Dataset entries:
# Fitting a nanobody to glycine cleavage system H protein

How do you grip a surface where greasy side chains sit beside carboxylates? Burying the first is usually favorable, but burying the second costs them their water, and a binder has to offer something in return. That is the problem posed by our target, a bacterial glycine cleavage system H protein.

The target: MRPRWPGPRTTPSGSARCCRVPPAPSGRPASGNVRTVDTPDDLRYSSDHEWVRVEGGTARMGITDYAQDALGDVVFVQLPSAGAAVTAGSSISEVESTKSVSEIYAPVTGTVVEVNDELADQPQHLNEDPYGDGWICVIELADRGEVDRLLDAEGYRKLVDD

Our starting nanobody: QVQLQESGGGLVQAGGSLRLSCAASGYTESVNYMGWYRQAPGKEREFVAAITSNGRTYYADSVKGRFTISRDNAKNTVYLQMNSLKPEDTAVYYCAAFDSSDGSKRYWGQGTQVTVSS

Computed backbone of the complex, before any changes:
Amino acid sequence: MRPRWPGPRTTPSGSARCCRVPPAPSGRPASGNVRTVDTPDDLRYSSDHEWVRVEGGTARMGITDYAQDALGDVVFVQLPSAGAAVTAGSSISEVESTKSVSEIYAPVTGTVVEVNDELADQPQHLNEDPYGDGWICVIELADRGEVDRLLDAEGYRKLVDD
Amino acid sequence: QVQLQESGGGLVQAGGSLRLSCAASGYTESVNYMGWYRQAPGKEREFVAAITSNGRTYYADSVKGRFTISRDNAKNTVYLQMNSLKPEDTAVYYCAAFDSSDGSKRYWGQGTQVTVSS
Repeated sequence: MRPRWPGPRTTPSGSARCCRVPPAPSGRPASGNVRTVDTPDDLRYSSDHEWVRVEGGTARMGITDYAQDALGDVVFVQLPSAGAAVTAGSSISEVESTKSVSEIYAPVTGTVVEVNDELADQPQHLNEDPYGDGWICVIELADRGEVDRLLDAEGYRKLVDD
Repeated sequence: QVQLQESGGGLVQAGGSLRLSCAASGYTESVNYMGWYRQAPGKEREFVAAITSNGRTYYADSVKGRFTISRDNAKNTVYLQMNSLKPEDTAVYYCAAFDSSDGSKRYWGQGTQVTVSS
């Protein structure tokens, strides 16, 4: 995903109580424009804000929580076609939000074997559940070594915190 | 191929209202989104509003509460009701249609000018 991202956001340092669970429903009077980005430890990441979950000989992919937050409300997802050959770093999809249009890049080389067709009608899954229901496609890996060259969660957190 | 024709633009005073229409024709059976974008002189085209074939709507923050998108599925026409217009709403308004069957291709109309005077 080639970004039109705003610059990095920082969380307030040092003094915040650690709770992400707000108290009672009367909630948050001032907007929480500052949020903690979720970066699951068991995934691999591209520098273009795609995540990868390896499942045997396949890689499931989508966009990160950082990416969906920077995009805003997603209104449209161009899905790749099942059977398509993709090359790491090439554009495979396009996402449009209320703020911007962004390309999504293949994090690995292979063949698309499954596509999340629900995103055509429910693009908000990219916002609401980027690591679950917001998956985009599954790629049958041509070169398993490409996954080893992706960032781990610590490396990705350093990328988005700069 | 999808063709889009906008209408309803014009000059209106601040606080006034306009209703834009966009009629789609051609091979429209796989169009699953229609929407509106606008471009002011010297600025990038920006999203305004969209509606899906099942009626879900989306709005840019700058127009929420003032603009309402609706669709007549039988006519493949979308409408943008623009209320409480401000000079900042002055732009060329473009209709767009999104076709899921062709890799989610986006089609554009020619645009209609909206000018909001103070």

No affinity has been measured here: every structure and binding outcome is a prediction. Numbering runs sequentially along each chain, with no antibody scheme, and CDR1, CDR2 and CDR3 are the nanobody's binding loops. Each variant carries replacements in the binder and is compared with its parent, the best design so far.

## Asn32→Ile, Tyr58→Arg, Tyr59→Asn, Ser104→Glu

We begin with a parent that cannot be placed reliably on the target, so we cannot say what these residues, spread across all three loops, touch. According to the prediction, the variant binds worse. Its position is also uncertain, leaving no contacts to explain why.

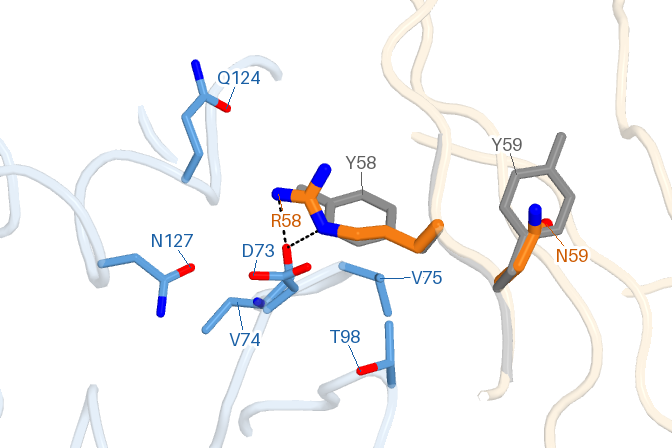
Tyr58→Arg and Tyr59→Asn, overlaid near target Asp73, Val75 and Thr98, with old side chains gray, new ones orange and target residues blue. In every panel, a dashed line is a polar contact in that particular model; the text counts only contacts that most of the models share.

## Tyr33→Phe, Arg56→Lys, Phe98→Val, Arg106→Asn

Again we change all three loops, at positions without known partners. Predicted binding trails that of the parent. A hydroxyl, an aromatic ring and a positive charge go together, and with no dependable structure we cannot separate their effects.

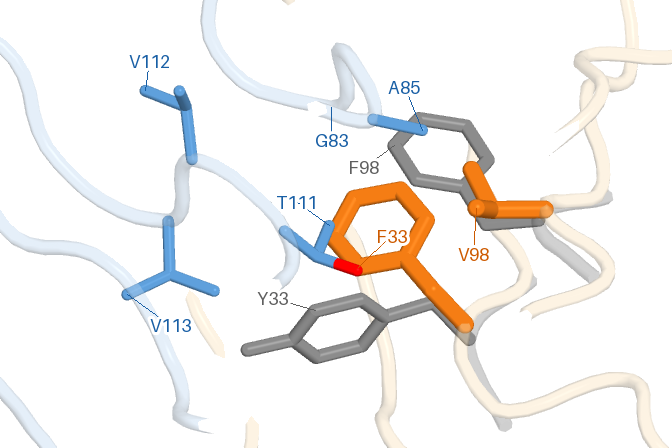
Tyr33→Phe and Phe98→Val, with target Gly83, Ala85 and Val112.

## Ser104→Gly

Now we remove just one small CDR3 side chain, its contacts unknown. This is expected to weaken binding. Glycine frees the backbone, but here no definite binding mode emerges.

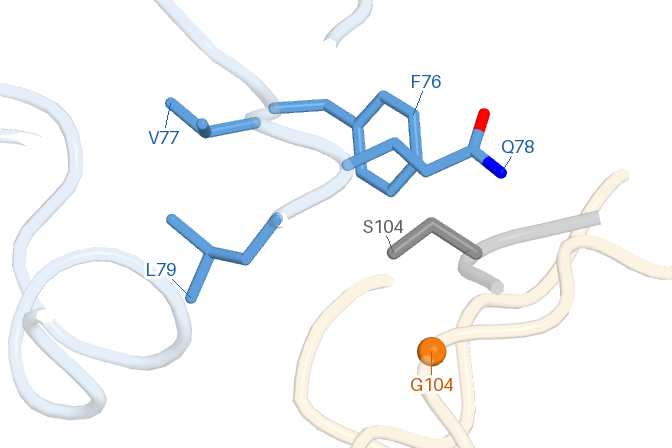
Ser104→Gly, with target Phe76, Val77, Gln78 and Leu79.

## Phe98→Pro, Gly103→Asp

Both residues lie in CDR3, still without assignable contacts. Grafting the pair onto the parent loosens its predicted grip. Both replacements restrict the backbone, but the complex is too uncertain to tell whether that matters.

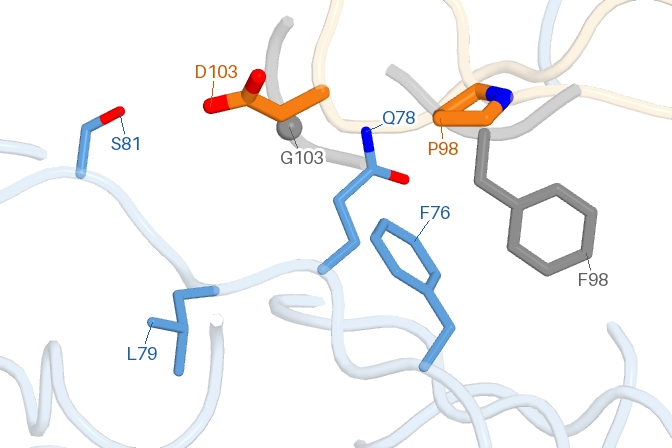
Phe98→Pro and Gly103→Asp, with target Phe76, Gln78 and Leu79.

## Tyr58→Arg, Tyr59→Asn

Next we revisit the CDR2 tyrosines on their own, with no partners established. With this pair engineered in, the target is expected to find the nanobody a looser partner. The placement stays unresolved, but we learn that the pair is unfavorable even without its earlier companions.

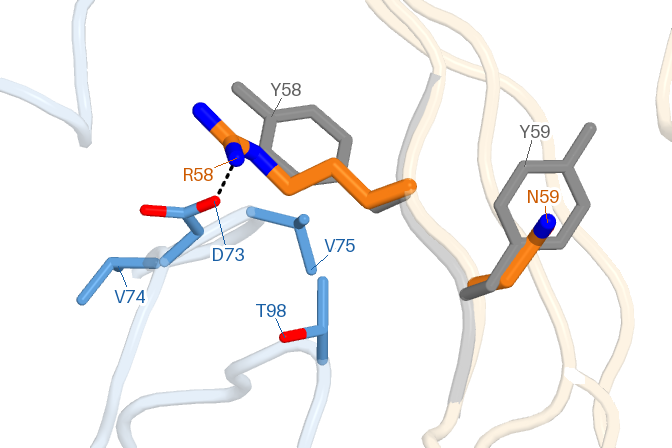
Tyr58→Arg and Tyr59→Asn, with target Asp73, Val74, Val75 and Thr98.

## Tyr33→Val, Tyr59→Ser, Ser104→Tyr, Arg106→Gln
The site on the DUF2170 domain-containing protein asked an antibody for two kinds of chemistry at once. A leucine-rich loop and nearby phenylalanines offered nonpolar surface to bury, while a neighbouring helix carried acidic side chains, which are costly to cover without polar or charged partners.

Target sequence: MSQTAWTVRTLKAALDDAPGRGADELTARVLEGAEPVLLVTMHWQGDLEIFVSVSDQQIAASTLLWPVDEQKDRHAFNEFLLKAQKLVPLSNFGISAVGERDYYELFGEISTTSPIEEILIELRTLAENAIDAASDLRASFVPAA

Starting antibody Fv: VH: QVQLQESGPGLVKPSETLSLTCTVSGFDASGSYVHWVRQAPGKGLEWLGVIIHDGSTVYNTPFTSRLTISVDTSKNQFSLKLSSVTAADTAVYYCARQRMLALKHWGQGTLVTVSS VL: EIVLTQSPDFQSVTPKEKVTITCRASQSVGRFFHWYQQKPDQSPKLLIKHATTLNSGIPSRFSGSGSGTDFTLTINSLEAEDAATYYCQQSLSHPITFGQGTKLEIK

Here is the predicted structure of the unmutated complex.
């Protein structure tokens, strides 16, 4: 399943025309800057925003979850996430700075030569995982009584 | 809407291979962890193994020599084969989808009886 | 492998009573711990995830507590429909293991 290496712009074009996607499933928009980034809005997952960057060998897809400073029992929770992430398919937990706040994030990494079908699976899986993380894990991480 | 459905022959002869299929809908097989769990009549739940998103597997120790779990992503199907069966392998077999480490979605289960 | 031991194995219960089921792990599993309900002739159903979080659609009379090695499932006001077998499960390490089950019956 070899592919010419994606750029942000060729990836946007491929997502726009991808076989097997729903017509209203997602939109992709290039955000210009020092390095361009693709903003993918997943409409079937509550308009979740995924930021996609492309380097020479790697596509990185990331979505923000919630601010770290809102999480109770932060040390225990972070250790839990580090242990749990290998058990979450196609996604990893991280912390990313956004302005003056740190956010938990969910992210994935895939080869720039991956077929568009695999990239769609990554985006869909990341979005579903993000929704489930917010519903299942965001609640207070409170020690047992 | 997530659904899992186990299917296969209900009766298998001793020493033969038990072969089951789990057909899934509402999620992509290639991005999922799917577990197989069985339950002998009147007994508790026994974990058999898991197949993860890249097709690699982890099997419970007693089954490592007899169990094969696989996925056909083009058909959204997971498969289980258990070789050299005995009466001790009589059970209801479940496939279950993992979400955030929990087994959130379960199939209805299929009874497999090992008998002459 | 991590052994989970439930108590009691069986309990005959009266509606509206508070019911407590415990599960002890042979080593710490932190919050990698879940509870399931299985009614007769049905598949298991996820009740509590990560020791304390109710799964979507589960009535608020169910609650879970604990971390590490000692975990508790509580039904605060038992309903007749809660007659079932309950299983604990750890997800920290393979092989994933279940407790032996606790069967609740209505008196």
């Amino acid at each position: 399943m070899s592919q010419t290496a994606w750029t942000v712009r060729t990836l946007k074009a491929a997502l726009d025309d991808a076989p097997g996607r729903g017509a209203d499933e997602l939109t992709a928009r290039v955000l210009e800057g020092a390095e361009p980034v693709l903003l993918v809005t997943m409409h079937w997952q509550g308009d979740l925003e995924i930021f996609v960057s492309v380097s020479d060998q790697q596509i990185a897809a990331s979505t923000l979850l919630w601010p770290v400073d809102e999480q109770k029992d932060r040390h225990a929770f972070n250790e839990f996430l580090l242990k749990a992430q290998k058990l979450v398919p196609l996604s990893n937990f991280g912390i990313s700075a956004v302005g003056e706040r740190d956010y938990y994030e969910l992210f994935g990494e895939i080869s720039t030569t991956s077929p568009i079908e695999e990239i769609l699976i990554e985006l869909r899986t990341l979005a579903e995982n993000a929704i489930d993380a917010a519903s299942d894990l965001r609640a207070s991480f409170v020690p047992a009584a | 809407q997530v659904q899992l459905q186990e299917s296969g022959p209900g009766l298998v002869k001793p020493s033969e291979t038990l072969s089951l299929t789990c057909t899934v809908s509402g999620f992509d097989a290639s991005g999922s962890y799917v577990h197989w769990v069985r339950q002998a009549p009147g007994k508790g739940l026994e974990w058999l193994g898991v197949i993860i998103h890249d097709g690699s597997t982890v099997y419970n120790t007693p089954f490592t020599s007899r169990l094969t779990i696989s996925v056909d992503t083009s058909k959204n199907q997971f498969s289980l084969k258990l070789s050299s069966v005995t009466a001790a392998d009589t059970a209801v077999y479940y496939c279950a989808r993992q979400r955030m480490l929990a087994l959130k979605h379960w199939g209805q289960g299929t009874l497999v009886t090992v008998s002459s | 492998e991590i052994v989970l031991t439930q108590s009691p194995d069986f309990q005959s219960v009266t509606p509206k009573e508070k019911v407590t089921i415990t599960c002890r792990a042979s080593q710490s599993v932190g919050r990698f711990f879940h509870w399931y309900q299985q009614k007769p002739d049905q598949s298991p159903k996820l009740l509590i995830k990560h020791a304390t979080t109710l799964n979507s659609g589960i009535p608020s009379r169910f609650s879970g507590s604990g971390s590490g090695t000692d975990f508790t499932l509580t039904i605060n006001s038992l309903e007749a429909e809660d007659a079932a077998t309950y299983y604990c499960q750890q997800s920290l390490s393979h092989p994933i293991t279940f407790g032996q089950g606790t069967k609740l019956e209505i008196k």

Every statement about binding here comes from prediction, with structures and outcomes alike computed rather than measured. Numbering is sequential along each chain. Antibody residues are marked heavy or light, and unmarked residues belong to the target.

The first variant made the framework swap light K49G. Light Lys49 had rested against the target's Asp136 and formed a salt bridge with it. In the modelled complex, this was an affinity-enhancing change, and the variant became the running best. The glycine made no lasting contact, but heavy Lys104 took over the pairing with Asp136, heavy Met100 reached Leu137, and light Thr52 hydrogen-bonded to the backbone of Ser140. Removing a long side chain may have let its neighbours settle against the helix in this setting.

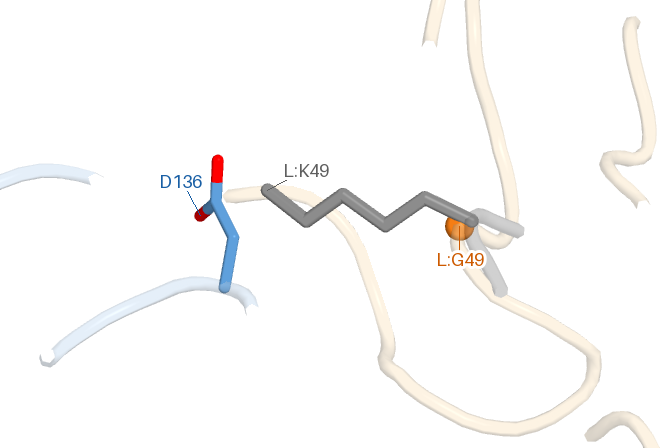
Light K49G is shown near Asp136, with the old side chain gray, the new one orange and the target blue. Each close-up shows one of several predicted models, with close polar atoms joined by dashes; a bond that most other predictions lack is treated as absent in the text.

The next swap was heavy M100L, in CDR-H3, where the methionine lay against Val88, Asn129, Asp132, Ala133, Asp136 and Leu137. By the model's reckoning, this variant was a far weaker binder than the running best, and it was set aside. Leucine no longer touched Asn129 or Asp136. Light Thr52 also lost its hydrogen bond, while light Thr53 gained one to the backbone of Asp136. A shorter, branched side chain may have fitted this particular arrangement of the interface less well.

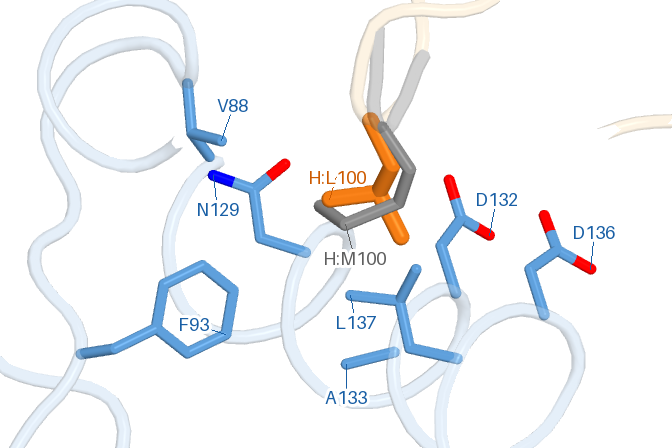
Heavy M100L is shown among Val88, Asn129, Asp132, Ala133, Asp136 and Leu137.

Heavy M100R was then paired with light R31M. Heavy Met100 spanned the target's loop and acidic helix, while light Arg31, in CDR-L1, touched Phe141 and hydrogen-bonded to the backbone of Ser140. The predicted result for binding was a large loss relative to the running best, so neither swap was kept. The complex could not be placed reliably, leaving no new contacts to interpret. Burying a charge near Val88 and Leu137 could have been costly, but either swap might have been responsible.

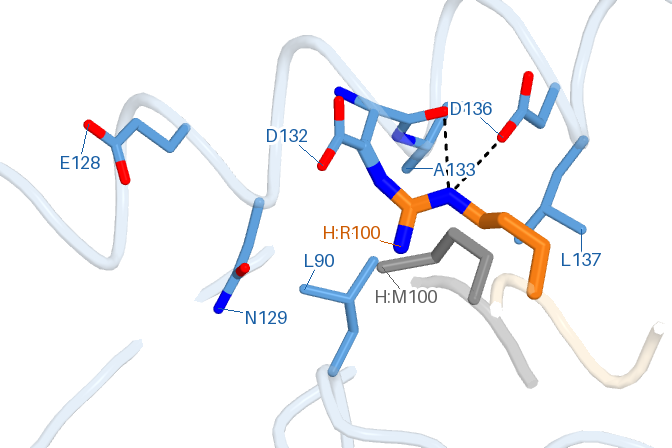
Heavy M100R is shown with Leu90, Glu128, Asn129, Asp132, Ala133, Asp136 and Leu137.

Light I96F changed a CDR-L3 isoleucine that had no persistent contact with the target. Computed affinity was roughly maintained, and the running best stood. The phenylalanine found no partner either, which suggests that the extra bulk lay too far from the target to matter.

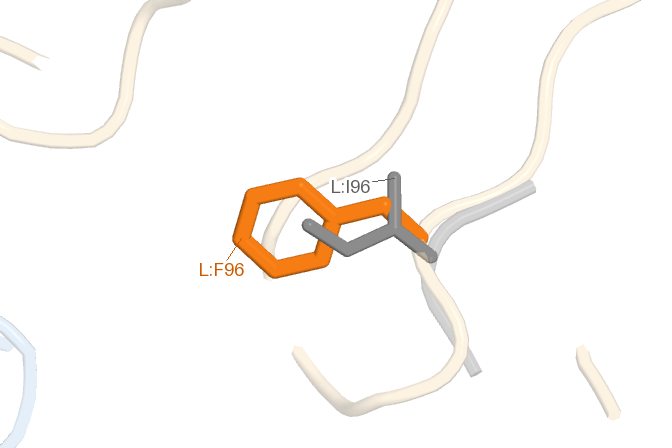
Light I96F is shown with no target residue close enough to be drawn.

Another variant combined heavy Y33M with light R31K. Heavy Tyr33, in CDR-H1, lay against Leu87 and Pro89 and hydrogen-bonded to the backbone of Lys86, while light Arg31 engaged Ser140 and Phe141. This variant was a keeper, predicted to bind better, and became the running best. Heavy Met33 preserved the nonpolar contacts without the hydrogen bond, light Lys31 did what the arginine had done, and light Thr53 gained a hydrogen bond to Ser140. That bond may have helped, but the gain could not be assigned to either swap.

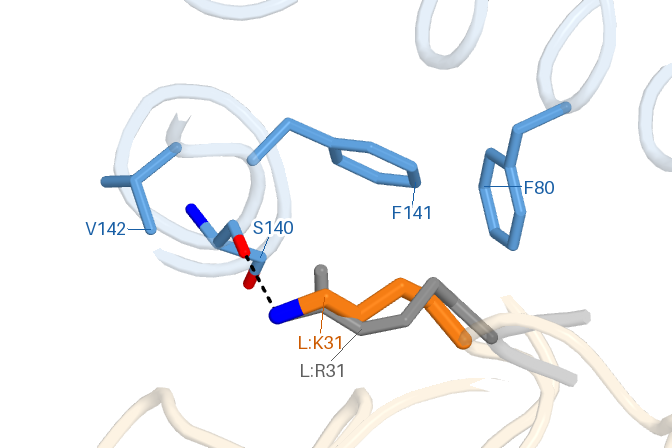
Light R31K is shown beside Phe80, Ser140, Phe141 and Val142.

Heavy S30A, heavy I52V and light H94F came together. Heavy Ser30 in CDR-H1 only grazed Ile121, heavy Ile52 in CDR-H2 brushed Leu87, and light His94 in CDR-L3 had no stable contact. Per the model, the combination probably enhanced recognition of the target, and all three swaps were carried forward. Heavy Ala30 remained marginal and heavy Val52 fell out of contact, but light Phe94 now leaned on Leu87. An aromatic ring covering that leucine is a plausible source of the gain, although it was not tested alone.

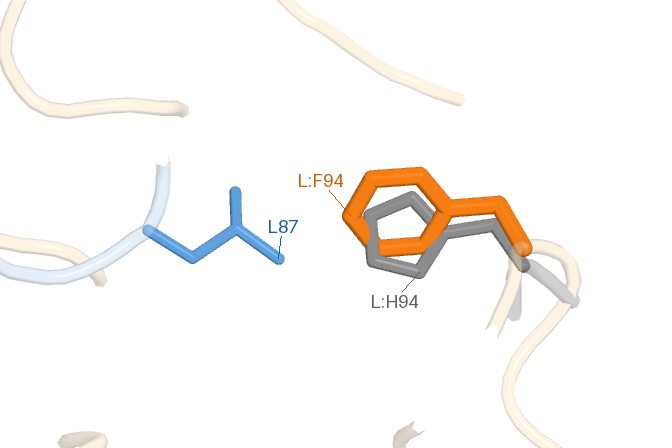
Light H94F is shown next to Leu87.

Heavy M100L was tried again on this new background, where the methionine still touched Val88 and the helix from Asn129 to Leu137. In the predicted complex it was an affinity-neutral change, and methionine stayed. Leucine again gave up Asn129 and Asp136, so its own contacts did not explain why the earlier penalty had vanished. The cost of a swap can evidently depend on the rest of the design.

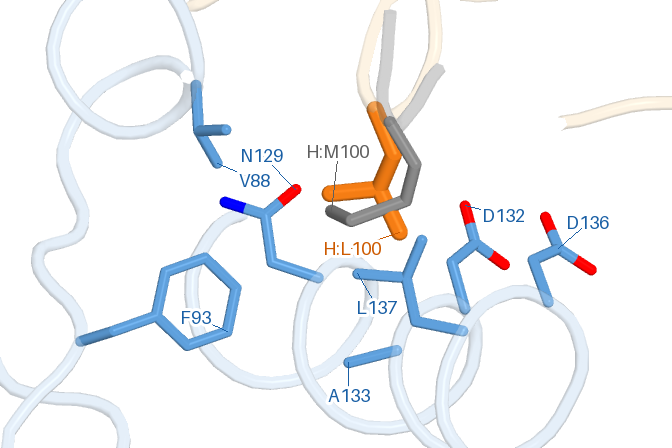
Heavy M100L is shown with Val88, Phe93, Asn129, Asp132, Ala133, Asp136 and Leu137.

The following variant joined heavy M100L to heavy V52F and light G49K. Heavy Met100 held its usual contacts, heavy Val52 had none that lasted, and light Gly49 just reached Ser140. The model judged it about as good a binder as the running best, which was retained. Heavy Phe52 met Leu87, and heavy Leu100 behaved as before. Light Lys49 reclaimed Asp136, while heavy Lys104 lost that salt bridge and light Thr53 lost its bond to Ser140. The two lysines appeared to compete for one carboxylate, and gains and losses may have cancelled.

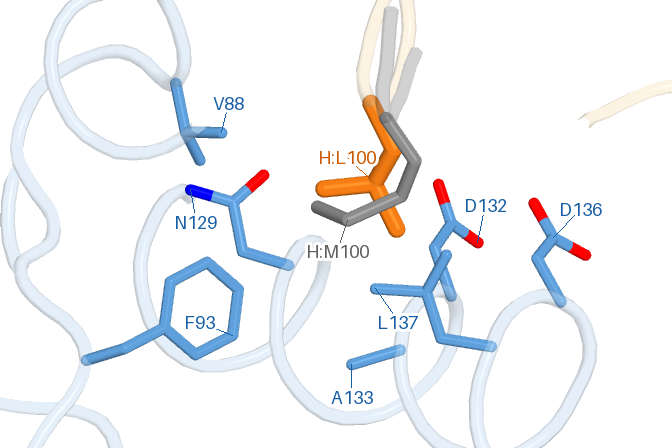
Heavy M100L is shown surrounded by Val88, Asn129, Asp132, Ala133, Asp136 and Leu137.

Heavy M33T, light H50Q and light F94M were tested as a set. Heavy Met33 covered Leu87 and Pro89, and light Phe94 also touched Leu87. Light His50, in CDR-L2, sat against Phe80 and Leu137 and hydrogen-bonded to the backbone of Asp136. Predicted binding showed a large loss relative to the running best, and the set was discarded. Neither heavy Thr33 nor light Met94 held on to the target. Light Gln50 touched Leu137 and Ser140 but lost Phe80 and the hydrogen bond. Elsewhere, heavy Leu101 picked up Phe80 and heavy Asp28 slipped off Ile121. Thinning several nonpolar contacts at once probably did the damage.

Task statement: In the material above, find every line with the word "probably" and show it.

Exercise solution:
Heavy S30A, heavy I52V and light H94F came together. Heavy Ser30 in CDR-H1 only grazed Ile121, heavy Ile52 in CDR-H2 brushed Leu87, and light His94 in CDR-L3 had no stable contact. Per the model, the combination probably enhanced recognition of the target, and all three swaps were carried forward. Heavy Ala30 remained marginal and heavy Val52 fell out of contact, but light Phe94 now leaned on Leu87. An aromatic ring covering that leucine is a plausible source of the gain, although it was not tested alone.
Heavy M33T, light H50Q and light F94M were tested as a set. Heavy Met33 covered Leu87 and Pro89, and light Phe94 also touched Leu87. Light His50, in CDR-L2, sat against Phe80 and Leu137 and hydrogen-bonded to the backbone of Asp136. Predicted binding showed a large loss relative to the running best, and the set was discarded. Neither heavy Thr33 nor light Met94 held on to the target. Light Gln50 touched Leu137 and Ser140 but lost Phe80 and the hydrogen bond. Elsewhere, heavy Leu101 picked up Phe80 and heavy Asp28 slipped off Ile121. Thinning several nonpolar contacts at once probably did the damage.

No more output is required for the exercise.